- Assigned task: In the entries below, begin at the line that has "10. Annotation for" and stop after the line that has "I44V with target"; output those lines exactly, leaving out pictures.

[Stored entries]
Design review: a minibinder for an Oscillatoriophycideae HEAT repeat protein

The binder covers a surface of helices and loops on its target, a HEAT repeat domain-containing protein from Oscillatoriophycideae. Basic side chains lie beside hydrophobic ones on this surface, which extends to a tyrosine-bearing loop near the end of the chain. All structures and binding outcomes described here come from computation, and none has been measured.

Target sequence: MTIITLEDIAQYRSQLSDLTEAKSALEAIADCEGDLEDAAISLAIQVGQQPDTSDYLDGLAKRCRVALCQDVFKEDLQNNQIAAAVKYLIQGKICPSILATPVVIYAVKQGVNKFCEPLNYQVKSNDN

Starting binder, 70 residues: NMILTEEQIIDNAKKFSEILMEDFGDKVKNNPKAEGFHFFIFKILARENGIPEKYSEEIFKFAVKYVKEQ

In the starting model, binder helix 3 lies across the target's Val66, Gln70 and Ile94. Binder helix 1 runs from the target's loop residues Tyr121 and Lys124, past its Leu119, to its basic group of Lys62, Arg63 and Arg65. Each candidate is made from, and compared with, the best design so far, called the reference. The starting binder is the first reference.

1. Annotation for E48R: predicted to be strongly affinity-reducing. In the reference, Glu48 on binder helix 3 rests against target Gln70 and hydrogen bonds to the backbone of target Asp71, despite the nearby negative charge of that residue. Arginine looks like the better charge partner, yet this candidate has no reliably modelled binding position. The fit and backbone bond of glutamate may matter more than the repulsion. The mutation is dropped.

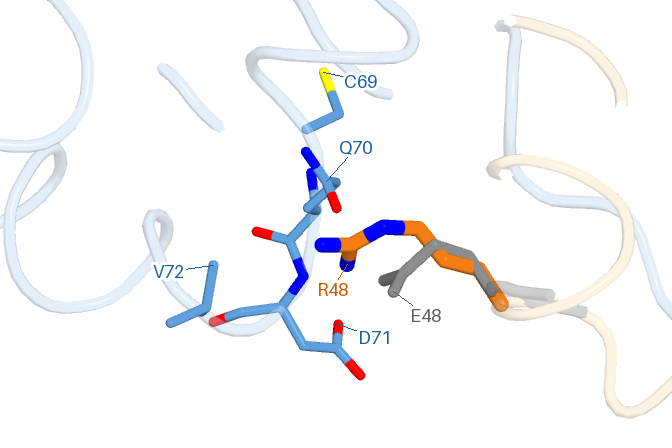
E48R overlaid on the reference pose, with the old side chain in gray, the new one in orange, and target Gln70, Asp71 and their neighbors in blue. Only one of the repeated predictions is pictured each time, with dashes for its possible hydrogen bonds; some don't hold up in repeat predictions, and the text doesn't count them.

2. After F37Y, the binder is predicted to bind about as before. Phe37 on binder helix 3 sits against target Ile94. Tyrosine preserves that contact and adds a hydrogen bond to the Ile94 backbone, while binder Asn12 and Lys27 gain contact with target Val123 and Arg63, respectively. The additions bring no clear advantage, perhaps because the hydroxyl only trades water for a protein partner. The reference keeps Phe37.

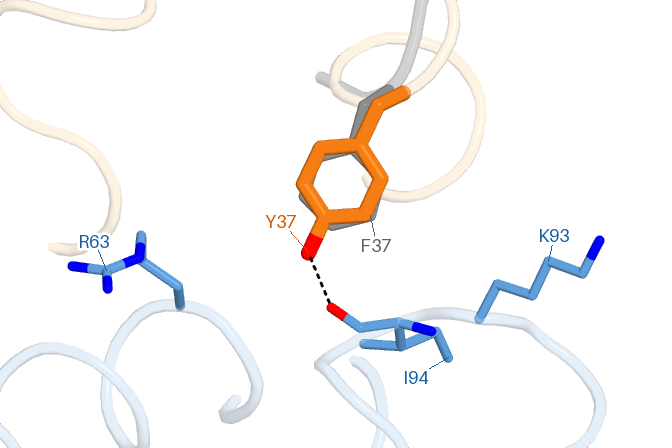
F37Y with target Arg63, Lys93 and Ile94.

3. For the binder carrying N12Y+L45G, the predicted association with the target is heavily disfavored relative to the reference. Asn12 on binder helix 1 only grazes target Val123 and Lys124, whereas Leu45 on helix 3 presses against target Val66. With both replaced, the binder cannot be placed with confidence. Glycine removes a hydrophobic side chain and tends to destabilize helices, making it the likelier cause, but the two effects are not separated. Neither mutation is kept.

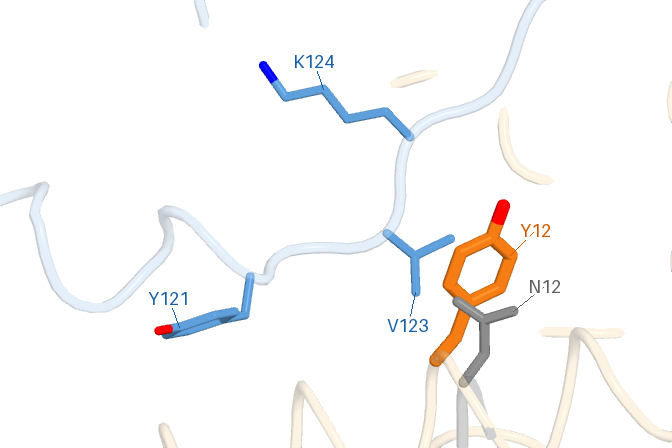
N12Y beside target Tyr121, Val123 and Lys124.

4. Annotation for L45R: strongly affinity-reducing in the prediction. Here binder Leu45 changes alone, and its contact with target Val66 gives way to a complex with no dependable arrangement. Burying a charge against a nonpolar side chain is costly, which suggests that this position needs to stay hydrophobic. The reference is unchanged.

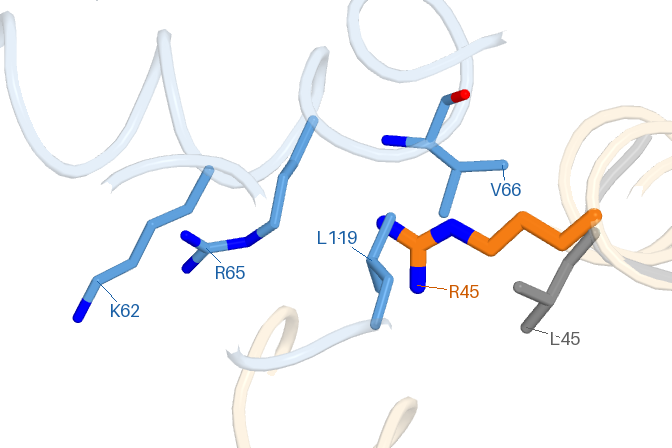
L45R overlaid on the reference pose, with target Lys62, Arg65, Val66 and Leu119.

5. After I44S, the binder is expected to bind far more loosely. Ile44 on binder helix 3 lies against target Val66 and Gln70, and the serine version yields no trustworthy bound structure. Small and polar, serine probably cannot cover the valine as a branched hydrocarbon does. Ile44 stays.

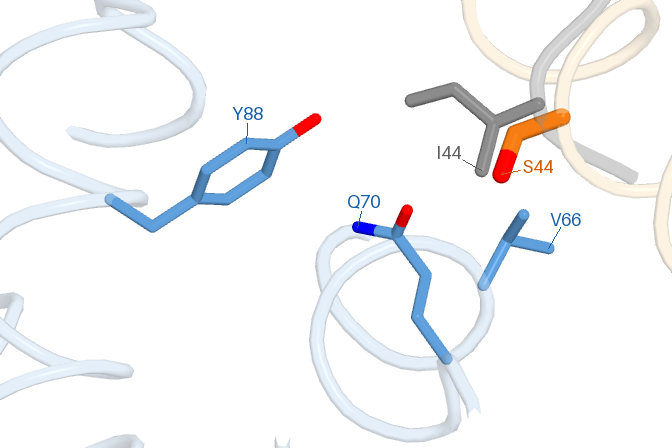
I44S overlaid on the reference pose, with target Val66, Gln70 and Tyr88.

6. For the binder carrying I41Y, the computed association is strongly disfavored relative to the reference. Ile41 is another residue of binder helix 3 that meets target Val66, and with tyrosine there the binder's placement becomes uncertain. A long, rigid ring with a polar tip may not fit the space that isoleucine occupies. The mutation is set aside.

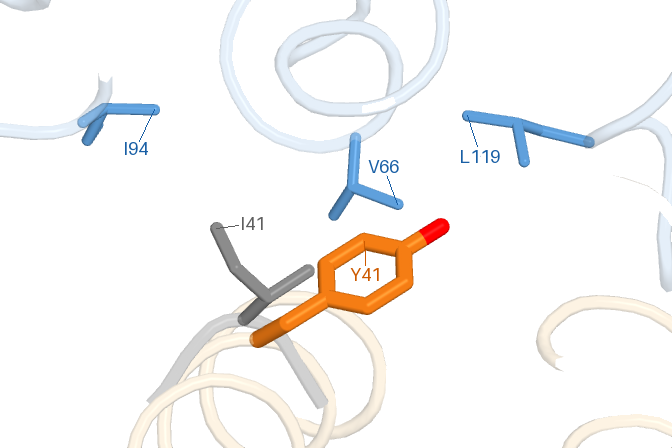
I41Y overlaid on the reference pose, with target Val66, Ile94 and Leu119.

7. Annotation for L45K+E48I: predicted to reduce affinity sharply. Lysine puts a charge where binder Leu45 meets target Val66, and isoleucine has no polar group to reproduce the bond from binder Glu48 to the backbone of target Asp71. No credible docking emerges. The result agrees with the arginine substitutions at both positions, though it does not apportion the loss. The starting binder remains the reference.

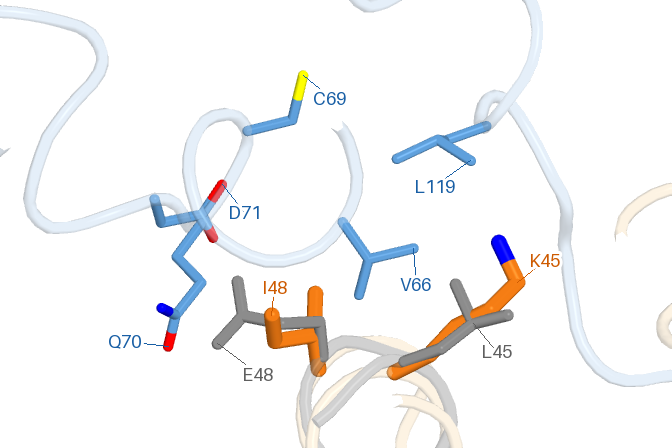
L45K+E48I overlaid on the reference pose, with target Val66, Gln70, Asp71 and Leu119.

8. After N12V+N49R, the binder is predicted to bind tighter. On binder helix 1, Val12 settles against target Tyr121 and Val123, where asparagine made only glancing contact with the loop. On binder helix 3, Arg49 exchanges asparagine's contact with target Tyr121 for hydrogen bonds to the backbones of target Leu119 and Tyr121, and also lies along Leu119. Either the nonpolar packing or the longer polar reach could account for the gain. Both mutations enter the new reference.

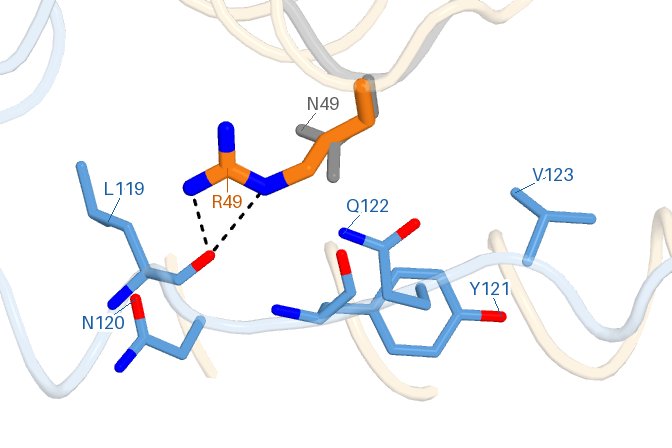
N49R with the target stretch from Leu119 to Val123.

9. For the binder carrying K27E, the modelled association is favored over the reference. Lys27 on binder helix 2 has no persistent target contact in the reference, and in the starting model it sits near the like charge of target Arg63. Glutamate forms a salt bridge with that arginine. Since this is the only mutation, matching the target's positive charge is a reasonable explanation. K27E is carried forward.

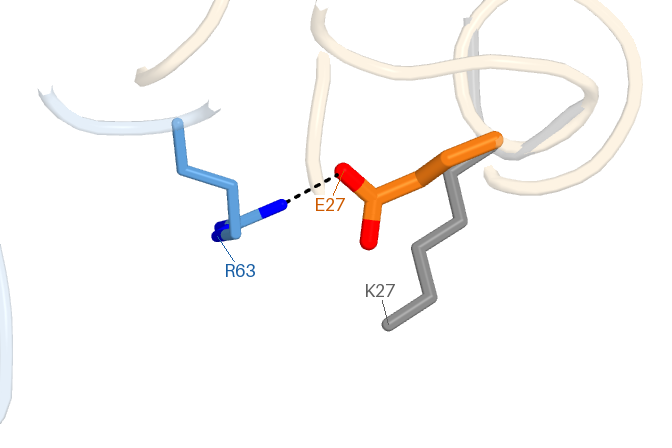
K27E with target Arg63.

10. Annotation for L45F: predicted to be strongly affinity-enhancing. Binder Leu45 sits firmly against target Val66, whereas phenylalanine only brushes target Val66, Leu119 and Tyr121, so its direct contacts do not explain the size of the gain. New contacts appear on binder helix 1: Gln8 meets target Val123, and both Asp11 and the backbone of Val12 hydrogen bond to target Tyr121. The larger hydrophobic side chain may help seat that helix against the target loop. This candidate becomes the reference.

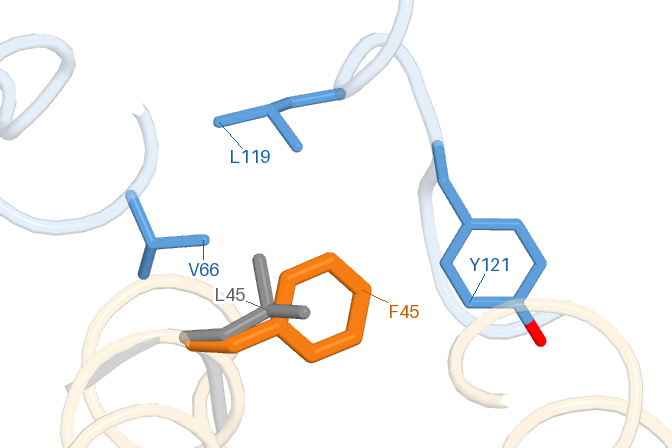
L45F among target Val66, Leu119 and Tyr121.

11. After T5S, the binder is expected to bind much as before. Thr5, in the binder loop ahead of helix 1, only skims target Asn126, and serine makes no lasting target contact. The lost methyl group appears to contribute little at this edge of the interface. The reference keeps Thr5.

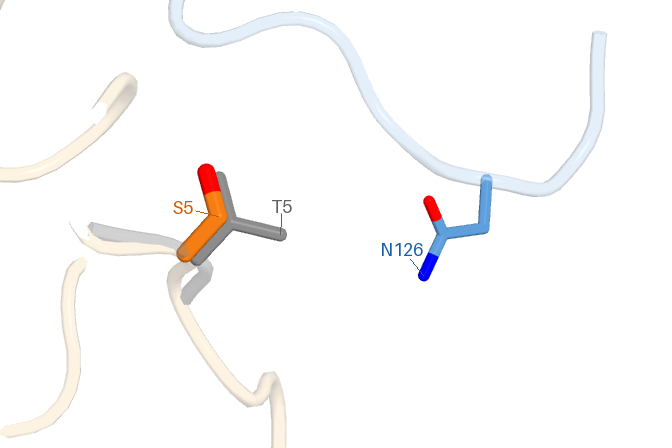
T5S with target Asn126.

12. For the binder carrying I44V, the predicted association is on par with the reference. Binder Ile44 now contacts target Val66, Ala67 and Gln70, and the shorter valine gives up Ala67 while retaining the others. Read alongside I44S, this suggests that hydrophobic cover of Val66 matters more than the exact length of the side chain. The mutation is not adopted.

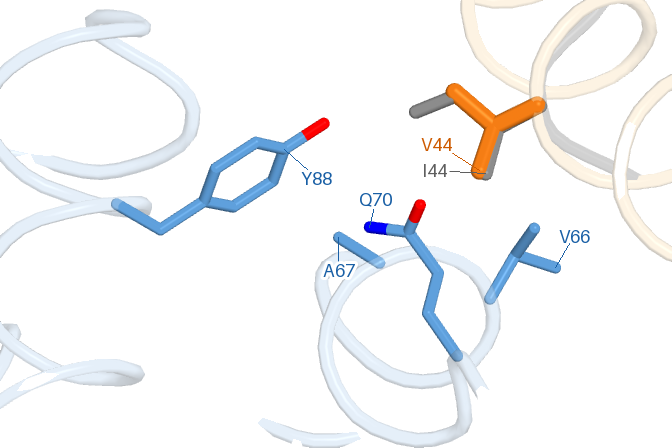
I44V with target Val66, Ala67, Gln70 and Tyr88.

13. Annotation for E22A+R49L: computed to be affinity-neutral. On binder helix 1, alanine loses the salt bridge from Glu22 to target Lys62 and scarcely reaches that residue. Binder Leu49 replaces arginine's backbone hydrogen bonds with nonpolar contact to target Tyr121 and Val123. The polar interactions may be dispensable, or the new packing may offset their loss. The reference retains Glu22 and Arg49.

- Output for this task:
10. Annotation for L45F: predicted to be strongly affinity-enhancing. Binder Leu45 sits firmly against target Val66, whereas phenylalanine only brushes target Val66, Leu119 and Tyr121, so its direct contacts do not explain the size of the gain. New contacts appear on binder helix 1: Gln8 meets target Val123, and both Asp11 and the backbone of Val12 hydrogen bond to target Tyr121. The larger hydrophobic side chain may help seat that helix against the target loop. This candidate becomes the reference.

L45F among target Val66, Leu119 and Tyr121.

11. After T5S, the binder is expected to bind much as before. Thr5, in the binder loop ahead of helix 1, only skims target Asn126, and serine makes no lasting target contact. The lost methyl group appears to contribute little at this edge of the interface. The reference keeps Thr5.

T5S with target Asn126.

12. For the binder carrying I44V, the predicted association is on par with the reference. Binder Ile44 now contacts target Val66, Ala67 and Gln70, and the shorter valine gives up Ala67 while retaining the others. Read alongside I44S, this suggests that hydrophobic cover of Val66 matters more than the exact length of the side chain. The mutation is not adopted.

I44V with target Val66, Ala67, Gln70 and Tyr88.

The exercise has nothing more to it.